Arma Hobby 1/72 FM-2 Wildcat Expert Set
By Matt Bittner
"General Motors / Eastern Aircraft produced 5,280 FM variants of the Wildcat. Grumman's Wildcat production ceased in early 1943 to make way for the newer F6F Hellcat, but General Motors continued producing Wildcats for both U.S. Navy and Fleet Air Arm use. Late in the war, the Wildcat was obsolescent as a front line fighter compared to the faster (380 mph/610 km/h) F6F Hellcat or much faster (446 mph/718 km/h) F4U Corsair. However, they were adequate for small escort carriers against submarine and shore threats. These relatively modest ships only carried two types of aircraft, the Wildcats and GM-built TBM Avengers. The Wildcat's lower landing speed and ability to take off without a catapult made it more suitable for shorter flight decks. At first, GM produced the FM-1, identical to the F4F-4, but reduced the number of guns to four, and added wing racks for two 250 lb (110 kg) bombs or six rockets. Production later switched to the improved FM-2 (based on Grumman's XF4F-8 prototype) optimized for small-carrier operations, with a more powerful engine (the 1,350 hp (1,010 kW) Wright R-1820-56), and a taller tail to cope with the torque."
The Arma Hobby 1/72 FM-2 Wildcat Expert Set consists of 71 pieces of gray, injected plastic; five parts in clear injected plastic; masks for the clear pieces and wheels; and a photoetch fret containing 20 parts.

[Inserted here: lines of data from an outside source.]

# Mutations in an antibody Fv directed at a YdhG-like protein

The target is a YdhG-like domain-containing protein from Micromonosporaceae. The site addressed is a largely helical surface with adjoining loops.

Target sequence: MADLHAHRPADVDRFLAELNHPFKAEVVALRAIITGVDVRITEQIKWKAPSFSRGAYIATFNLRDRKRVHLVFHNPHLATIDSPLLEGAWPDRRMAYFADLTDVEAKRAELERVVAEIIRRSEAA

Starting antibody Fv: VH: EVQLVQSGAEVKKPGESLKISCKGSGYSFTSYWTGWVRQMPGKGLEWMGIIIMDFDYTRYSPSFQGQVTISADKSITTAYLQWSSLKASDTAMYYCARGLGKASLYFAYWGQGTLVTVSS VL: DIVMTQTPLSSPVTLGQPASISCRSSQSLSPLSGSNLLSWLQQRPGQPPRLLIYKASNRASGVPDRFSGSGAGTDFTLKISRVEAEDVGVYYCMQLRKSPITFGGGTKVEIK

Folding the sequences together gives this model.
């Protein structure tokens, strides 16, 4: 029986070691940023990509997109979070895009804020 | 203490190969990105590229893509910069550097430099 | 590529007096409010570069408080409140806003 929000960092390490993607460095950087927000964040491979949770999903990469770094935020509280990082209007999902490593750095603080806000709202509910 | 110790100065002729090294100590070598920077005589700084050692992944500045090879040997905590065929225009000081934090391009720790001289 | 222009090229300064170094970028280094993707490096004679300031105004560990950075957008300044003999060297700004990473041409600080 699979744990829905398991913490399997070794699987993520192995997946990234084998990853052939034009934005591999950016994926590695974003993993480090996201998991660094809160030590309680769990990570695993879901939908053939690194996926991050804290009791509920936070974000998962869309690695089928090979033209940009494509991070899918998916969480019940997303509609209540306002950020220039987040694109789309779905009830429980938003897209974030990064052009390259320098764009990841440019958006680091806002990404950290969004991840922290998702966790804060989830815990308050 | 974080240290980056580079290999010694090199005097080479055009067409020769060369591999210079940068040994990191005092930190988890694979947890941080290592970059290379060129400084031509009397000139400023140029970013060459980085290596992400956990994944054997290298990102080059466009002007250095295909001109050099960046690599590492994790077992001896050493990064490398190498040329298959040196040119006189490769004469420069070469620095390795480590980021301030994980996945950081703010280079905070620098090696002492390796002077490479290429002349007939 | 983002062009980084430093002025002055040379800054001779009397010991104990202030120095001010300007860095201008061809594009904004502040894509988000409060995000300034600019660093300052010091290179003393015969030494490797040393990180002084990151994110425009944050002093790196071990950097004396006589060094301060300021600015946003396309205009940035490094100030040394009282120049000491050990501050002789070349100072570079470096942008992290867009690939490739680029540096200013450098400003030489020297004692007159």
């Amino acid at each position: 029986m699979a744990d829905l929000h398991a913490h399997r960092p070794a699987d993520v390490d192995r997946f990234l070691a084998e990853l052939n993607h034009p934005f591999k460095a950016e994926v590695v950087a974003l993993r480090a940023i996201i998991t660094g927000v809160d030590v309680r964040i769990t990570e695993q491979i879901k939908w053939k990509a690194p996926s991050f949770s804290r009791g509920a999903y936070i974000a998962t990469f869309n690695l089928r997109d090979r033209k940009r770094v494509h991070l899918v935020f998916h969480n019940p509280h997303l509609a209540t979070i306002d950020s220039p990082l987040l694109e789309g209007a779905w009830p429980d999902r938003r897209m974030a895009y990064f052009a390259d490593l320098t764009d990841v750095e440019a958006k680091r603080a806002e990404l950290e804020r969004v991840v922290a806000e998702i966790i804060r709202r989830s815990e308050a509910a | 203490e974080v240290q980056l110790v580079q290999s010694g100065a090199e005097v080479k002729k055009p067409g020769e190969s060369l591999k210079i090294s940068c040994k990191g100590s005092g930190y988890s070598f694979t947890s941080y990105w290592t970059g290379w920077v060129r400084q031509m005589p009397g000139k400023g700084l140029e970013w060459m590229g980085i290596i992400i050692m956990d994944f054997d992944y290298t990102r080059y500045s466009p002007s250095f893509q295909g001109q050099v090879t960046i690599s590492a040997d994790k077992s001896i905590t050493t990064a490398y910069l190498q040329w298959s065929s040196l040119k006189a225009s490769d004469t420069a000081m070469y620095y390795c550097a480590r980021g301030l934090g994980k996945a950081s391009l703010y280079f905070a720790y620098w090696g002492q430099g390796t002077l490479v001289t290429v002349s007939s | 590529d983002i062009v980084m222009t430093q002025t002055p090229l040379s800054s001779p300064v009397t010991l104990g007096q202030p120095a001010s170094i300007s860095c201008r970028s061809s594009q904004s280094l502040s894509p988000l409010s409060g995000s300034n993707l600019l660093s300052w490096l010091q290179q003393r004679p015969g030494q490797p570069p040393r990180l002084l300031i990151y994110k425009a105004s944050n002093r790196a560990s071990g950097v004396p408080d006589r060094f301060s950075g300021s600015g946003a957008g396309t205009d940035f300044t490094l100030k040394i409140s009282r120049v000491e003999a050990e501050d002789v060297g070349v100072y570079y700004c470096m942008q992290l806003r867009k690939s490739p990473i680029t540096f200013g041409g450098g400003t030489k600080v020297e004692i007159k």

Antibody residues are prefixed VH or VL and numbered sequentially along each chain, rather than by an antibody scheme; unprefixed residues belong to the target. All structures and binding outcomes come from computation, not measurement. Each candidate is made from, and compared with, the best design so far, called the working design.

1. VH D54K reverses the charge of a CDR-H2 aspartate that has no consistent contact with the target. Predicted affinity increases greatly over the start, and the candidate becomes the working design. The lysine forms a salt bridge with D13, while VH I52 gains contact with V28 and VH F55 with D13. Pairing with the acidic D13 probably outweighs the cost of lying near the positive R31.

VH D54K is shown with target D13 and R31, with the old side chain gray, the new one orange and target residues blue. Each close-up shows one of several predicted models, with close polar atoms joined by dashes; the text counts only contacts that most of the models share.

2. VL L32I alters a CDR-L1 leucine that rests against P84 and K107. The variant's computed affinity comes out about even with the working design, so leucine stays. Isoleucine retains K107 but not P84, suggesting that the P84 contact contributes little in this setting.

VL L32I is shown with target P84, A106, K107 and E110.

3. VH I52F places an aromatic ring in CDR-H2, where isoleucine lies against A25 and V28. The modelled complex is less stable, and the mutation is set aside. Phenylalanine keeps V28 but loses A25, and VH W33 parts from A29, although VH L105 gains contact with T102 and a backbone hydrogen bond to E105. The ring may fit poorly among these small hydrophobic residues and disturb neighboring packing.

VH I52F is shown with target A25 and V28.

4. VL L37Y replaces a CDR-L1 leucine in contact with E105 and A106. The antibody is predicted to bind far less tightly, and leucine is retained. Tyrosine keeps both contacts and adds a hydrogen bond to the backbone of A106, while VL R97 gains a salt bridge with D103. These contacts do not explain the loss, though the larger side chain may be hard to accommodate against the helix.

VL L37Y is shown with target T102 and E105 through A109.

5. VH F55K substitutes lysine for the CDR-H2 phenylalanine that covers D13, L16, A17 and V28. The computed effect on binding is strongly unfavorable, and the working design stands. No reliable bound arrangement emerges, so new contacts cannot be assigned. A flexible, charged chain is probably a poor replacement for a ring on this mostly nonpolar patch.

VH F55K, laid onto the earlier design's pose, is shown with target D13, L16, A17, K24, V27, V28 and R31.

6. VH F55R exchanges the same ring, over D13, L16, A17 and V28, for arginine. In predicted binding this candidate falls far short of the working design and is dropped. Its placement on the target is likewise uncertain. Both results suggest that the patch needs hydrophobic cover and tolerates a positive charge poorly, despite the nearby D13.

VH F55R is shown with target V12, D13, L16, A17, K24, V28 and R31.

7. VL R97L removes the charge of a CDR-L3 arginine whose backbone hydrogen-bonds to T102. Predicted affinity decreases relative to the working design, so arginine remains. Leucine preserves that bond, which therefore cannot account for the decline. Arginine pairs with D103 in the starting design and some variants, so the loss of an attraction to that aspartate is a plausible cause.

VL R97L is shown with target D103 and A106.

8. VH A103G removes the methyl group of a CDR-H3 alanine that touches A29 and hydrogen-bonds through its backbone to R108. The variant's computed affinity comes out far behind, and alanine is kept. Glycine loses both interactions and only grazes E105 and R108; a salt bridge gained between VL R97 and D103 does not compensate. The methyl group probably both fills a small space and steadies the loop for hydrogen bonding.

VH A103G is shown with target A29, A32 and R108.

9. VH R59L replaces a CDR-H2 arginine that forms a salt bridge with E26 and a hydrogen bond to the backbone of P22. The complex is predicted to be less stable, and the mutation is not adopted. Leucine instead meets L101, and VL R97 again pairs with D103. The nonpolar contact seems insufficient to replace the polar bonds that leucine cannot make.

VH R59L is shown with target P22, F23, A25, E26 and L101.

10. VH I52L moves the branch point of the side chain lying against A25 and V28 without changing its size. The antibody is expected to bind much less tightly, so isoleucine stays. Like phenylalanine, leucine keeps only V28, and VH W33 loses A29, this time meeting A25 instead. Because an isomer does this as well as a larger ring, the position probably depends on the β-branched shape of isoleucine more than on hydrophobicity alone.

Decals exist for six FM-2s:
- FM-2 Wildcat, VC-10, CVE-73 USS Gambier Bay (finished in overall Gloss Sea Blue)
- FM-2 Wildcat, VC-10, CVE-73 USS Gambier Bay (finished in a unique three-colour pattern)
- FM-2 Wildcat, VC-8, CVE-60 USS Guadalcanal (finished in Dark Gull Grey and White)
- FM-2 Wildcat, VC-69 CVE-60 USS Guadalcanal (finished in Dark Gull Grey and White)
- FM-2 Wildcat, VC-96, CVE 81 USS Rudyerd Bay, Okinawa April 1945 (finished in overall Gloss Sea Blue)
- Wildcat Mk.VI, 882 Sqn FAA, HMS Searcher, 26 March 1945 (finished in Dark Slate Grey and Extra Dark Sea Grey over Sky)
Decals are nicely printed with great color and appear to be in register. In addition to the aircraft markings, Arma Hobby provides full stencling as well.
Construction naturally starts with the cockpit and with this Expert Set, you'll need to pay attention to where all the photoetch is to be placed and how to paint everything. All of this is nicely laid out in the instructions so there is no guessing needed as to parts placement. Once all the cockpit pieces are together then you can continue with fuselage assembly.
Add the cockpit to the starboard fuselage half, and after adding the photoetch linkage (which represents the landing gear retraction mechanism) to the firewall then that firewall is also added to the starboard fuselage. In addition, part of the landing gear is also added at this time, prior to gluing the fuselage halves together.
After the fuselage halves have been glued together, then you add the engine firewall, the engine along with its front, all - of course - after painting. Note that there are photoetch ignition wires that need to be added to the engine as well. Once the entire engine assembly is in place, then the cowl halves can be glued together, followed by the separate cowling-front.
It's at this stage the model starts looking like an aircraft. First add the horizontal tail pieces (the control surface is a separate part) then glue the rudder on (it too can be positioned). Glue the wings together (remembering to drill out the holes for the rockets if you use them) and then add them to the fuselage. Finally, this stage has you glue whichever prop hub you need for your build to the prop, which you also remembered to paint before this stage.
Next you move on to constructing the main undercarriage. I've read a few online builds where this aspect of construction can be tricky, so take your time and follow the instructions. Once built up, though, they definitely look like Wildcat landing gear.
The next few stages of construction are best left until after painting and decaling. Those steps consist of adding the landing gear; gluing on the wheels and tires (again, there are differences so pay attention to the airframe you're modeling); assembling the external fuel tanks prior to adding them; gluing the rockets together and adding them too (if using); putting the gun sight into the cockpit prior to adding the windscreen and canopy (which can be positioned opened); the antenna; and all antenna wires again, dependent on the airframe (and which is nicely shown in the instructions).
All in all the instructions are first rate and other modeling companies would do well by studying them and making their instructions as Arma Hobby's are.
Finally, an accurate - and really well done - model of the General Motors (Grumman) FM-2 Wildcat. This will look really great on your shelf and is definitely the best in the scale.